From Nobel Lectures, Literature 1968-1980, Editor-in-Charge Tore Frängsmyr, Editor Sture Allén, World Scientific Publishing Co., Singapore, 1993

Singer lived in a time of wrenching change, uncertainity, fear, acts of great courage, pain of seperation and the stripping away of the veneer and facade of civilization. Rich material for a writer. So of all the writers who contributed to Jewish literature after the end of World war II, what is that made Singer a great writer and a nobel prize winner?

I read through the entire interview, I read through the nobel biography, and then went back to the interview and re-read the whole thing, trying to find a thread, some common principle which finds it's way into all his books, something which I could use to grasp and define.

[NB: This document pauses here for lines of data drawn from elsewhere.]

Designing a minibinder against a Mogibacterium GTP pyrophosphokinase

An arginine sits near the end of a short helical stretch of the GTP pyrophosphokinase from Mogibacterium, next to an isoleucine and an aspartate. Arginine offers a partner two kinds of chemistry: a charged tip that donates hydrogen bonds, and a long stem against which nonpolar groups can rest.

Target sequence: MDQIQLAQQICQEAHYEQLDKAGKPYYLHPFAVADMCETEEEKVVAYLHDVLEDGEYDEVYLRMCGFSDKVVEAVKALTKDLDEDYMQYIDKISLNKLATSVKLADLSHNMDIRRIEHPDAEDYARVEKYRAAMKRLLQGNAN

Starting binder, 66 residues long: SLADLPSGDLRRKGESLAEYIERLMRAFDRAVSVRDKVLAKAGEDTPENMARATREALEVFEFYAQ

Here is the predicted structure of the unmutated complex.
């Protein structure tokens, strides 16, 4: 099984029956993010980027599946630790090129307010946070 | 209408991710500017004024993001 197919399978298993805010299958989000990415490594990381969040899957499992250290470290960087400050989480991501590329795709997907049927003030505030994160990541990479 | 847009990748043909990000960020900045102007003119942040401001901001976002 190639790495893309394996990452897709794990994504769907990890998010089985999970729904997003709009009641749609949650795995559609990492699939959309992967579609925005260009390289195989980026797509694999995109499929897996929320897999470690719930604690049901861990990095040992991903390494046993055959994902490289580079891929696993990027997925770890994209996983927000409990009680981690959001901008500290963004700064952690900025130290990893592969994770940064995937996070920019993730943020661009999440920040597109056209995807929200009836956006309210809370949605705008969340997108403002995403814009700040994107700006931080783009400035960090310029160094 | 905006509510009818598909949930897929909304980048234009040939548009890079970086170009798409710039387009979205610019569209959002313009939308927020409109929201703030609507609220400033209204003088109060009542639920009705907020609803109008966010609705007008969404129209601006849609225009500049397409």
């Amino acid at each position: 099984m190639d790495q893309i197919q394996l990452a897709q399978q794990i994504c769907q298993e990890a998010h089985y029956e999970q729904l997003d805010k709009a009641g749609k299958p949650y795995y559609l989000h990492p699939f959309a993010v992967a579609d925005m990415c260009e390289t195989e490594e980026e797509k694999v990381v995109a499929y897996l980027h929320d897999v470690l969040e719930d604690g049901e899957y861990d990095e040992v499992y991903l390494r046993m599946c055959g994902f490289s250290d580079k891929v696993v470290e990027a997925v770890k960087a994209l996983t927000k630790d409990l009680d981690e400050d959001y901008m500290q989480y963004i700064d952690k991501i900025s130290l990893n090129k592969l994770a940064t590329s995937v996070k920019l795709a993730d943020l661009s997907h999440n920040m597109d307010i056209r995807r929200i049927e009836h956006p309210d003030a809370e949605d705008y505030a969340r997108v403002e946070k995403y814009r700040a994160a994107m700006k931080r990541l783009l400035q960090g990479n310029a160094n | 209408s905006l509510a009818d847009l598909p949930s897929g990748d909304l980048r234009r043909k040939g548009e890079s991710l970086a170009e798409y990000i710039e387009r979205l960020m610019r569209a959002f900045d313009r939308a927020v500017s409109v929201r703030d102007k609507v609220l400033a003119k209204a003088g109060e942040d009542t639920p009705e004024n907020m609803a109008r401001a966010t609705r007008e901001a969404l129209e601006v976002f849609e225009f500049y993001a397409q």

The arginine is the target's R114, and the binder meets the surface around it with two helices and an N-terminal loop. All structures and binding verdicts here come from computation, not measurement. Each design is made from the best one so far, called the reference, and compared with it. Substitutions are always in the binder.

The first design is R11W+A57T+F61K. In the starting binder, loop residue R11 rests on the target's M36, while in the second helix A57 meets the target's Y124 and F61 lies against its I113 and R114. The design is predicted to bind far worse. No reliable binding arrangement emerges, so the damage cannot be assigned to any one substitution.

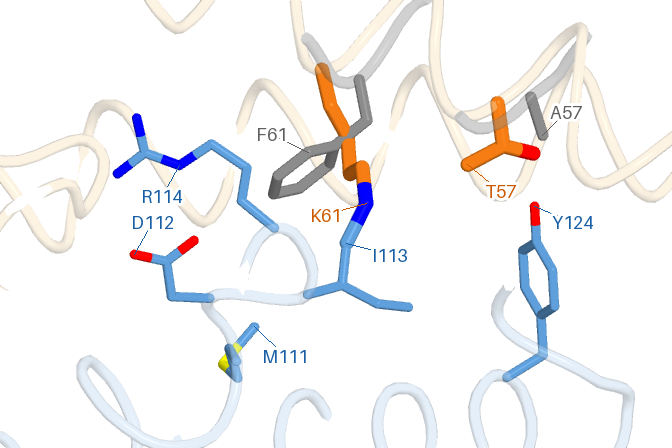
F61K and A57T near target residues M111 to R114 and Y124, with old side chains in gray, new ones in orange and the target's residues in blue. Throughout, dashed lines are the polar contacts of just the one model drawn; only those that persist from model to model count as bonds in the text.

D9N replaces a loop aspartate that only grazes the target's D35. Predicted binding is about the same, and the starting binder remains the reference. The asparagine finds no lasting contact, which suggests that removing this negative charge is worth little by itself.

"BERKOWITZ: Here are two statements you have made that seem to contradict each other. First: "I write about Jews. It is not that I think that they are special, but that I know them best." And yet you also say in a very beautiful passage: "I do think that as a philosophy, Judaism has unrevealed treasures which no other religion has, and it has never before happened in history that a nation has been exiled for two thousand years, then come back and formed a country. This proves that the Almighty has a purpose for the Jewish people."

SINGER: I meant this idea of Jews as topics for writing, the idea that writing about Jews will create better literature than writing about other people. In this respect I think we are not special. A great writer will always write great books, and a bad writer will write bad books, even if his people were ten times as special. So this is the reason there is no contradiction. When I said special, I meant special as far as literature is concerned, and there are people who are special for literature."
- A conversation with Isaac Bashevis Singer (1904-1991) about the meaning and destiny of jewish literature ( By Rabbi William Berkowitz )

He writes about what he knows best, what he has personally experienced. Secondly, Singer did not try to impulsively inject greatness, as a reaction to the persecution, in his books, about the Jewish people. Third, he believes the greatness of the Jewish people, as a rich and endless source of material for writing, and he is thankful for that, for being born a Jew. It is this balance, this anchor in reality, while maintaining a pride in his Jewishness, that catapulted Issac Bashevis Singer from being just another Jewish writer into a great writer.